メンタルヘルスコスト・シミュレーションモデル

MOSIMO(Mental health-cost Original Simulation Model)
~メンタルヘルス不調による休職者が発生した場合の企業の損失コストを簡単に試算~

近年、企業を取り巻く状況として、従業員が受ける精神的な負担は依然高い傾向にあり、自分の仕事や職業生活に関して強い不安、悩み、ストレスが「ある」とする労働者の割合は58.0%1)という状況にあります。
仕事上のストレスが原因でうつ病などの精神疾患等になったとして労災申請を請求する人や労災認定される人は年々増加しており、従業員が過労死(過労自殺)したケースでは、「心の健康」に関する安全配慮義務違反により巨額な損害賠償金の支払いを企業に命じる判決が出ています。

このように、企業における従業員のメンタルヘルスに関する問題は、単なる個人の問題ではなく、労務管理、経営リスクマネジメントの問題として、企業が主体的に取り組まなければならないものとなっています。
企業では、メンタルヘルス不調者の「早期発見・早期介入」、「長期化や再発の防止」に向けた対策の一環として、EAP*1サービスを提供する外部の専門事業者(以下:「EAP事業者」)の採用を検討するケースが増えています。

企業では、このEAP事業者の採用を検討する際に、「費用対効果」を検証する観点から、メンタルヘルス不調による休職者が発生したことに伴い、生産性に及ぼす影響や負担する損失コスト*2について関心が高まっています。

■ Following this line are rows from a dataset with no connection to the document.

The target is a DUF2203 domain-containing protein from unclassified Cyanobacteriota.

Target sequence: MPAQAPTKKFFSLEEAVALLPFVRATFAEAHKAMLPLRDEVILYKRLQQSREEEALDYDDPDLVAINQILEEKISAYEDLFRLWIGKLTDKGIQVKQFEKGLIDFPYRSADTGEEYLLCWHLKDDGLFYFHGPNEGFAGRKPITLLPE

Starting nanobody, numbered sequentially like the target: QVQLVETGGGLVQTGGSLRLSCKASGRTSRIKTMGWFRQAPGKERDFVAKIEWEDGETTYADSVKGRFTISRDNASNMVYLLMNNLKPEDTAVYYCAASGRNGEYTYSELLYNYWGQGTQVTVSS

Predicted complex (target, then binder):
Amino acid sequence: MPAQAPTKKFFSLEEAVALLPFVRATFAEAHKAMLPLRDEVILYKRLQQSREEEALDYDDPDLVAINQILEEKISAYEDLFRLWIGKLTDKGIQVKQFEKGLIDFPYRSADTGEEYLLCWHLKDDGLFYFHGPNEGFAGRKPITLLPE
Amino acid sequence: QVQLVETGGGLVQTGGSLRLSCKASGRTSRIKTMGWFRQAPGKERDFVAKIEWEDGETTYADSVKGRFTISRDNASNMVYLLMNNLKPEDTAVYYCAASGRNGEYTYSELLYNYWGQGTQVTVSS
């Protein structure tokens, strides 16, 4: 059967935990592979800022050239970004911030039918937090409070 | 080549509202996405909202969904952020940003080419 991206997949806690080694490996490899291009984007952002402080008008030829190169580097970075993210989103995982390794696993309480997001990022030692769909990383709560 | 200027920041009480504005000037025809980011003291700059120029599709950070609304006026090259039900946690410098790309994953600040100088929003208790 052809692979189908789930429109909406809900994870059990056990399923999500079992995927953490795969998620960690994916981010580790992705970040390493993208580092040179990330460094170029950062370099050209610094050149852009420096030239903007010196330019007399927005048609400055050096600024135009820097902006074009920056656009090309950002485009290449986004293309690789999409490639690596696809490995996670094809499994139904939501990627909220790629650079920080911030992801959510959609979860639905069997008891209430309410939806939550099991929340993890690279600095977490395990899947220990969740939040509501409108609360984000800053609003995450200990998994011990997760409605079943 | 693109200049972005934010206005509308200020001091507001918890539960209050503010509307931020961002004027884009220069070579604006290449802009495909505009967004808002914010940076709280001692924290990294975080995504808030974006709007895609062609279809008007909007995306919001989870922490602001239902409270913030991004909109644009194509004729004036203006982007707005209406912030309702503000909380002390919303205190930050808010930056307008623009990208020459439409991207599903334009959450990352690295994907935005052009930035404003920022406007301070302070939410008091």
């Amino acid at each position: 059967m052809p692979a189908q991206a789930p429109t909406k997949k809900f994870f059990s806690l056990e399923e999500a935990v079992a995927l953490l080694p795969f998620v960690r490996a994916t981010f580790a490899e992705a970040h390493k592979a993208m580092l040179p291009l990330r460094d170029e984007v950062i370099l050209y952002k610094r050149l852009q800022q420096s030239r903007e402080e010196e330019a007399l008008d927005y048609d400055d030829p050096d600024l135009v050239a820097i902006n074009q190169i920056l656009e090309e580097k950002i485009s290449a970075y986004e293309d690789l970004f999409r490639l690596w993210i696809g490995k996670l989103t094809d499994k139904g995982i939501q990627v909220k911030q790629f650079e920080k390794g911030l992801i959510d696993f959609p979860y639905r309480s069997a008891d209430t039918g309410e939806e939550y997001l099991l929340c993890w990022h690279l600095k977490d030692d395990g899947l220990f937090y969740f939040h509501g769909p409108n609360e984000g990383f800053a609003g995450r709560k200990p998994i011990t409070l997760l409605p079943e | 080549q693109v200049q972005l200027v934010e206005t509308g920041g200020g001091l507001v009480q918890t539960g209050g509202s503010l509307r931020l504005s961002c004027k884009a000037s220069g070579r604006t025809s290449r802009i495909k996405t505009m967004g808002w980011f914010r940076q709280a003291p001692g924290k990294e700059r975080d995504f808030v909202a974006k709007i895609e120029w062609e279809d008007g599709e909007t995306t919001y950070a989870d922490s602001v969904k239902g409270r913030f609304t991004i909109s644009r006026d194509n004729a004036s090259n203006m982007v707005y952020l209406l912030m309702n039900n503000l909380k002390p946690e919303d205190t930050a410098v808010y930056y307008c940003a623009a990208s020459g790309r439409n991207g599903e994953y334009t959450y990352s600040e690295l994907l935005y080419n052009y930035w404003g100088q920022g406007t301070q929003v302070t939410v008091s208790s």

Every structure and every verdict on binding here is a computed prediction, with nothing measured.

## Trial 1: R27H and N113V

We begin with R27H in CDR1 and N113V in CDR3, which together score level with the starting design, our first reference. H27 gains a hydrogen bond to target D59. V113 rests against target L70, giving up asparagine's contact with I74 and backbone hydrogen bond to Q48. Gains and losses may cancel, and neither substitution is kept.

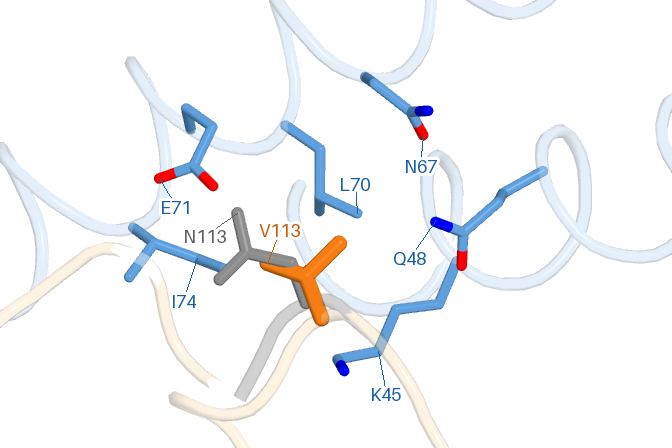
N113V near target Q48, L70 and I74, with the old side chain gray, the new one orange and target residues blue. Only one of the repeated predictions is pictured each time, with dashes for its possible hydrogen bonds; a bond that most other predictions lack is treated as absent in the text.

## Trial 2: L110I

そこで、私ども株式会社保健同人社三井住友海上火災保険株式会社は、従業員がメンタルヘルス不調に伴い休職した際、企業に発生するコストについて共同研究を行い、掲題のシミュレーションモデルを開発しました。このシミュレーションモデルでは、休職する従業員の年収と休職期間を入力することにより、損失コストを試算することが可能となります。
なお、シミュレーションモデルの作成に当たっては、中村雅和社会保険労務士事務所 中辻めぐみ 氏に監修いただき、より一般的な企業の実態に即したものとなっております。

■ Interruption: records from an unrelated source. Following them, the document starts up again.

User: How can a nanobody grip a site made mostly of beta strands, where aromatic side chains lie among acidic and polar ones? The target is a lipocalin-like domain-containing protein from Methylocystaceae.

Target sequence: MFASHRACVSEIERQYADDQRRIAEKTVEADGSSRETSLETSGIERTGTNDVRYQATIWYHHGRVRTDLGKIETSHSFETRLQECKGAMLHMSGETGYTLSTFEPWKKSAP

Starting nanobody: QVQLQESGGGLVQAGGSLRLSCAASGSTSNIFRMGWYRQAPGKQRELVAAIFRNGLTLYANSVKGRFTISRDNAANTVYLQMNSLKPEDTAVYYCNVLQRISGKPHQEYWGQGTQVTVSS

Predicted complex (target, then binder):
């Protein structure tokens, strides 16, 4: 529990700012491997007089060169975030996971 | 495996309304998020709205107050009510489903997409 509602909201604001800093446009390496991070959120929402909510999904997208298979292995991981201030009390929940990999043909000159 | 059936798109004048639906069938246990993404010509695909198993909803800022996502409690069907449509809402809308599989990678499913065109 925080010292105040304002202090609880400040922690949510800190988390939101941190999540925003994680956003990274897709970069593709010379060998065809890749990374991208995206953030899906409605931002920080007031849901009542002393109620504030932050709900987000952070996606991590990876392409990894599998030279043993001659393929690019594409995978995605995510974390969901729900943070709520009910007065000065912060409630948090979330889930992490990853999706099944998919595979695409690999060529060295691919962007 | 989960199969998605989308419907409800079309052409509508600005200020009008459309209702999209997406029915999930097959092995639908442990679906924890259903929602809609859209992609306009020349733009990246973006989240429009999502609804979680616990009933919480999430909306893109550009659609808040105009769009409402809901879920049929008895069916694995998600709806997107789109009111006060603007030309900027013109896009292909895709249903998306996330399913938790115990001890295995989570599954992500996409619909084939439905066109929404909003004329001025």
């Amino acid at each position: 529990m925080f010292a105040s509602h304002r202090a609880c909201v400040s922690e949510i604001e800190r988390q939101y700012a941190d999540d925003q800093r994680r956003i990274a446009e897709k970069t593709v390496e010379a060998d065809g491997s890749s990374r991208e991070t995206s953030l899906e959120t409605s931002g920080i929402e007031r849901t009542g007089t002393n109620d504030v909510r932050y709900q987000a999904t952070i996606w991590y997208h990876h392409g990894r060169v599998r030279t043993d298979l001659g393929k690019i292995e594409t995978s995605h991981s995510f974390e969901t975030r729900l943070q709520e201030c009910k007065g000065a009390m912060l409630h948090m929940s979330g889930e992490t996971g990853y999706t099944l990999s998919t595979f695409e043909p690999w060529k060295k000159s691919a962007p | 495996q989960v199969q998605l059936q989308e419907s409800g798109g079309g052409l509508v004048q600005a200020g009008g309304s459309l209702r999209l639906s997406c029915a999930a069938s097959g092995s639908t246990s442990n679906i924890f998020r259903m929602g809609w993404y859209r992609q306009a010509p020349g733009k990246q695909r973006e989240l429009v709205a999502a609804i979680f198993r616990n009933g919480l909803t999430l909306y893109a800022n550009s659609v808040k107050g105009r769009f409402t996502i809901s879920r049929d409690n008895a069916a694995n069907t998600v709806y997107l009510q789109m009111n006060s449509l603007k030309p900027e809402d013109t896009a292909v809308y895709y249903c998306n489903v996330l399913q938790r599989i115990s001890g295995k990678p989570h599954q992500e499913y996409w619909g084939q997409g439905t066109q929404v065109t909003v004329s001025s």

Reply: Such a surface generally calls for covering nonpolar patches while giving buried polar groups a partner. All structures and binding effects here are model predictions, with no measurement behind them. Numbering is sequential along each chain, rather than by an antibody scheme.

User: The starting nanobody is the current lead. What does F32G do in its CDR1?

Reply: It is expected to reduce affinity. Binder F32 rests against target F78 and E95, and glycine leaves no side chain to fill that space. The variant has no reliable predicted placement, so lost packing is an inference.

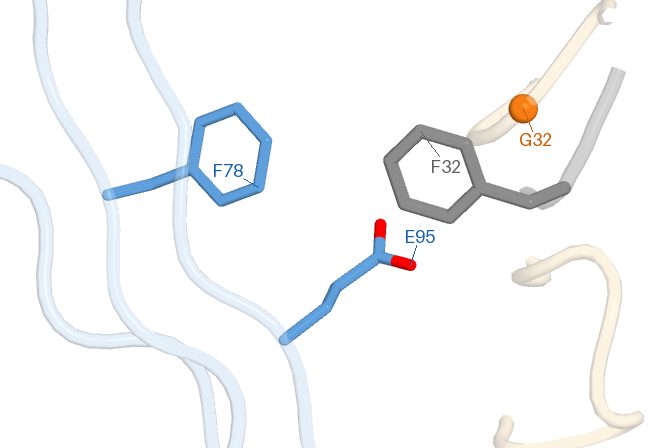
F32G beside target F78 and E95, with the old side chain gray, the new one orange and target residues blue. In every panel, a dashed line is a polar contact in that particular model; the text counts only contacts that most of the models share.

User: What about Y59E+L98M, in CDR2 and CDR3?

このシミュレーションモデルの活用により、企業のメンタルヘルス対策の検討や企業の損失コストの最小化の一助となれば幸いです。

  1. *1:Employee Assistance Program(従業員のメンタルヘルス対策などの総合的な支援制度)
  2. *2:損失コストについては、質的・量的な側面から様々な評価や試算が行われていますが、「前提条件が不明確である」とか「現実とのギャップがある」などの指摘がありました。